Implementing Event Loops in Clojure: Mastering Asynchronous Programming

Event loop: A long-running process that waits for incoming events, dispatches each one to the right handler, and stays responsive by keeping slow work out of the loop itself.

An event loop is mainly about ownership. One process owns the incoming stream, chooses how each event is classified, and hands work to the correct next stage. That makes the system easier to reason about because there is one visible place where work enters and gets routed.

Core Shape

In Clojure, an event loop often starts as a channel plus a dispatch map:

1(require '[clojure.core.async :as async])
2
3(defn start-loop [in handlers]
4  (async/go-loop []
5    (when-some [event (async/<! in)]
6      (when-let [handle! (get handlers (:type event))]
7        (handle! event))
8      (recur))))

This is deliberately small. The value is not sophistication. The value is that routing is explicit.

Keep the Loop Narrow

The event loop should:

• accept input
• decode or classify it
• dispatch quickly

It should not:

• perform long blocking I/O
• run expensive CPU work inline
• accumulate unrelated business logic

Once the loop becomes the place where everything happens, it stops being a clean event loop and turns into a bottleneck.

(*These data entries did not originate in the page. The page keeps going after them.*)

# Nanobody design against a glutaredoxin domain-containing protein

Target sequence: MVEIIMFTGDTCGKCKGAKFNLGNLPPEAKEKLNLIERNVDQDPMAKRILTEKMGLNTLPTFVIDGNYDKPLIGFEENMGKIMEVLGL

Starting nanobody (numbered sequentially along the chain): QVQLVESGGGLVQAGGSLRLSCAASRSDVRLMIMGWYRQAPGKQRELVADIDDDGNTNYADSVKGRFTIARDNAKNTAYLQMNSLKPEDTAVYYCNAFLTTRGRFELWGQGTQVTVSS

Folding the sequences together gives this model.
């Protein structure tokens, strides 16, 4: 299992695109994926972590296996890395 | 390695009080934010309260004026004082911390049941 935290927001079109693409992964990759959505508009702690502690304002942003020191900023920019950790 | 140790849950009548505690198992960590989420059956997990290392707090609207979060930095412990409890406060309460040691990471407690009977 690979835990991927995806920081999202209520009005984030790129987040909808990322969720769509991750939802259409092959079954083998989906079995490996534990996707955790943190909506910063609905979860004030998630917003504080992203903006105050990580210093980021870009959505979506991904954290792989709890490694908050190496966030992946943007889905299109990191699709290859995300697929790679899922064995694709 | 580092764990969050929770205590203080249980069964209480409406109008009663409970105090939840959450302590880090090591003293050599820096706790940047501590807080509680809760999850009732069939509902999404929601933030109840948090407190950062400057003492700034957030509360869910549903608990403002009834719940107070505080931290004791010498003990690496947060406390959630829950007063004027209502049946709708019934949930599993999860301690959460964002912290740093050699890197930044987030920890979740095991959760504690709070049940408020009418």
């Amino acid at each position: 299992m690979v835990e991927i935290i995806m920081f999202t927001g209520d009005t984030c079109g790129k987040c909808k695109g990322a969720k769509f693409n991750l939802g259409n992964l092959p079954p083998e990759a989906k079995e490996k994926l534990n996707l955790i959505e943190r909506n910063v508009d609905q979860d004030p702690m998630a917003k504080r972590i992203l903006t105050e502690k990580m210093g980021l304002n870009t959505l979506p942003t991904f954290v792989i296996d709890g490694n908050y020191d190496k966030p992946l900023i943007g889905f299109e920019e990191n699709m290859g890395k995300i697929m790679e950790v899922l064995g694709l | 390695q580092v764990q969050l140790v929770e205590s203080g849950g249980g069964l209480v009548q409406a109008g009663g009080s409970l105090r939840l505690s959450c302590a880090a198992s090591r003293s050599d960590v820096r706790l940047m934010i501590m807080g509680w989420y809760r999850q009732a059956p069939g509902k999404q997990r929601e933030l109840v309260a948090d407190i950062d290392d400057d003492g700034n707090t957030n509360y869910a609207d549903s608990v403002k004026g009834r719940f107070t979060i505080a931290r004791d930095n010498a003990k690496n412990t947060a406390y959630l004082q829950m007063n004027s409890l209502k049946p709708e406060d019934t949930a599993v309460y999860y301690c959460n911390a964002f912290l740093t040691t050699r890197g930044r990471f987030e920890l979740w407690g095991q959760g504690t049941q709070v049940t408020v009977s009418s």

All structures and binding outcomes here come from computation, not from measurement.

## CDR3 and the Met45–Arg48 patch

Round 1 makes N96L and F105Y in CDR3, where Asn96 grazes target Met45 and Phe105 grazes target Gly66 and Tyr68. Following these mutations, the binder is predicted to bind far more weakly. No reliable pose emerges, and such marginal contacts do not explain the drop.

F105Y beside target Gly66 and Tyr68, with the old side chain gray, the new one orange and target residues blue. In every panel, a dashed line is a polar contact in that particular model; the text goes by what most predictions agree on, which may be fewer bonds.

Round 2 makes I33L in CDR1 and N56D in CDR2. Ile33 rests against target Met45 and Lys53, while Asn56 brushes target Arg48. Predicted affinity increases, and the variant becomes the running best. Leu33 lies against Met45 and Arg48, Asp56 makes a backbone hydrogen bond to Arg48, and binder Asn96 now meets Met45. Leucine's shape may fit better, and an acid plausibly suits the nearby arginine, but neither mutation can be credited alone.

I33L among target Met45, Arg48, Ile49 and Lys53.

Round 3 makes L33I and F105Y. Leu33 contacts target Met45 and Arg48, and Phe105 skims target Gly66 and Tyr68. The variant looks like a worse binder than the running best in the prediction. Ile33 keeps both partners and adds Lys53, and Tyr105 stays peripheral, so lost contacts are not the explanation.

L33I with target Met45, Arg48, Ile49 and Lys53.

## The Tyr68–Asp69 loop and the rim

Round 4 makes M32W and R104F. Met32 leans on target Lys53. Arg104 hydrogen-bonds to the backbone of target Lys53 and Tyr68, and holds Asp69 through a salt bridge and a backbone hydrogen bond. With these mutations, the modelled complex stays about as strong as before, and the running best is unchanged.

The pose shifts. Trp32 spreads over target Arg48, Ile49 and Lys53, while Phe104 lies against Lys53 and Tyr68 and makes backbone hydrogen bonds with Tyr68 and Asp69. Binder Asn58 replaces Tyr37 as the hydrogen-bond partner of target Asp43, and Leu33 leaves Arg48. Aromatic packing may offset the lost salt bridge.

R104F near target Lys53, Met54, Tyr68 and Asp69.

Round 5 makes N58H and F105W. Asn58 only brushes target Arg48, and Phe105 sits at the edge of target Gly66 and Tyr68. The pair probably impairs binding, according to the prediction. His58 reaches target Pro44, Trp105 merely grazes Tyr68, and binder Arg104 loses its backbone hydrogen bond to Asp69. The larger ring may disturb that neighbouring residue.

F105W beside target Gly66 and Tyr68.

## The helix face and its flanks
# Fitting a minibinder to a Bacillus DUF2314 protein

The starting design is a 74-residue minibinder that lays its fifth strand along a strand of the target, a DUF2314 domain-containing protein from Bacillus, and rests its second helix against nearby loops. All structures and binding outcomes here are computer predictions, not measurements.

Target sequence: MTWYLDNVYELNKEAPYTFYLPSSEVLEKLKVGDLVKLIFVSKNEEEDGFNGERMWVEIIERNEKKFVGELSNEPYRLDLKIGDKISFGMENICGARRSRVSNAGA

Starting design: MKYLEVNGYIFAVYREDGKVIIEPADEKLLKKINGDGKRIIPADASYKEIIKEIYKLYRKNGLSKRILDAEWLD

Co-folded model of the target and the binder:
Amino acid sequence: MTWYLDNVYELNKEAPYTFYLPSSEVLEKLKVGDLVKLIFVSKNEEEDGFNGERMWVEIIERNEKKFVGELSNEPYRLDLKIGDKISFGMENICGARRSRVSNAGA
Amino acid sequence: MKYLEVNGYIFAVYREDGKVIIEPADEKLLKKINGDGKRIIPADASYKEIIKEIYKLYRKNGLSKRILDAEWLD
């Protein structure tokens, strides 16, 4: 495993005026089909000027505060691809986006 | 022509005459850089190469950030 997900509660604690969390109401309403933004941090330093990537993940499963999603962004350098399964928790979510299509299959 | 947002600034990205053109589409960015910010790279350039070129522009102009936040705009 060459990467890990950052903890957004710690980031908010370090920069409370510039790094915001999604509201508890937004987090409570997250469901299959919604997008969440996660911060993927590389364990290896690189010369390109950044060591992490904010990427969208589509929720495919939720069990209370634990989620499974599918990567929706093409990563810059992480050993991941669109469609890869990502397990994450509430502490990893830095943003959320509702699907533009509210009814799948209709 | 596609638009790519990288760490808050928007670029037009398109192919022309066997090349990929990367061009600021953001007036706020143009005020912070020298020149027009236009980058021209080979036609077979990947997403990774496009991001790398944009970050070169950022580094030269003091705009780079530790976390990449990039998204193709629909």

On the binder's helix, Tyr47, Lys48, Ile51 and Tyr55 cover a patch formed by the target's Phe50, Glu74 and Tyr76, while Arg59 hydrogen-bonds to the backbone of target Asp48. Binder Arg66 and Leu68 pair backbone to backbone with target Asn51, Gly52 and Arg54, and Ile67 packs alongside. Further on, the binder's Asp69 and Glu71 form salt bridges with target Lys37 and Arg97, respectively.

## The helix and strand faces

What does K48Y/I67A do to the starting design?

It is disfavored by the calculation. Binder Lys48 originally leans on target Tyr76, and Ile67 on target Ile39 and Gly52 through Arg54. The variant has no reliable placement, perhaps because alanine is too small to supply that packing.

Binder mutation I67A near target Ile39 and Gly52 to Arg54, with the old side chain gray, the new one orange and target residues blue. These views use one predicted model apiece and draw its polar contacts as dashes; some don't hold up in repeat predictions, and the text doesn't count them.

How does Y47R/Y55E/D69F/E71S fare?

Dispatch Maps Beat Long Conditionals

Most event loops improve when event type to handler mapping is data-driven:

1(def handlers
2  {:connected handle-connected
3   :message   handle-message
4   :timeout   handle-timeout})

That keeps the loop focused on routing rather than branching noise. It also makes ownership clearer when handlers evolve independently.

Handling Blocking Work

If a handler needs blocking I/O, hand it off:

• to thread
• to a worker pool
• to pipeline-blocking
• to a separate stage

This is one of the most important Clojure async rules. A go-loop is for parking channel operations, not for arbitrary blocking tasks.

Lifecycle Matters

Event loops also need a shutdown story:

• who closes the input channel
• whether in-flight events are drained or dropped
• how downstream workers are told to stop

Without that lifecycle design, event loops are easy to start and awkward to stop, which shows up quickly in tests, REPL-driven development, and graceful service shutdown.

One Ingress Point Helps Debugging

An event loop becomes easier to operate when there is one obvious ingress channel or one clearly documented set of ingress channels. That makes it possible to answer basic runtime questions quickly:

• where did this event enter?
• which code is allowed to enqueue it?
• how can it be sampled or traced?
• what path should be paused during incident response

When events can appear from too many hidden entry points, the loop may still function, but diagnosing overload or misrouting becomes much harder.

Overload Policy Belongs Here Too

Every event loop needs an answer to overload:

• bounded buffer and backpressure
• dropping low-value events
• load shedding
• rerouting to a retry path

If you do not choose the policy explicitly, the policy is usually “degrade unpredictably.”

Instrument the Loop

Useful event-loop metrics include:

• buffer pressure
• event rate by type
• dispatch latency
• dropped or retried event count

These metrics reveal whether the loop is still acting like a dispatcher or has started absorbing too much work itself.

Event Loop vs Reactor

These overlap but are not identical:

• an event loop is the control structure
• a reactor is a design centered on fast dispatch around event readiness

Many reactors contain an event loop, but not every event loop is best described as a reactor.

Practical Rule

Build event loops as small dispatch centers with explicit handoff boundaries. Their job is to keep the system moving, not to do all the work themselves.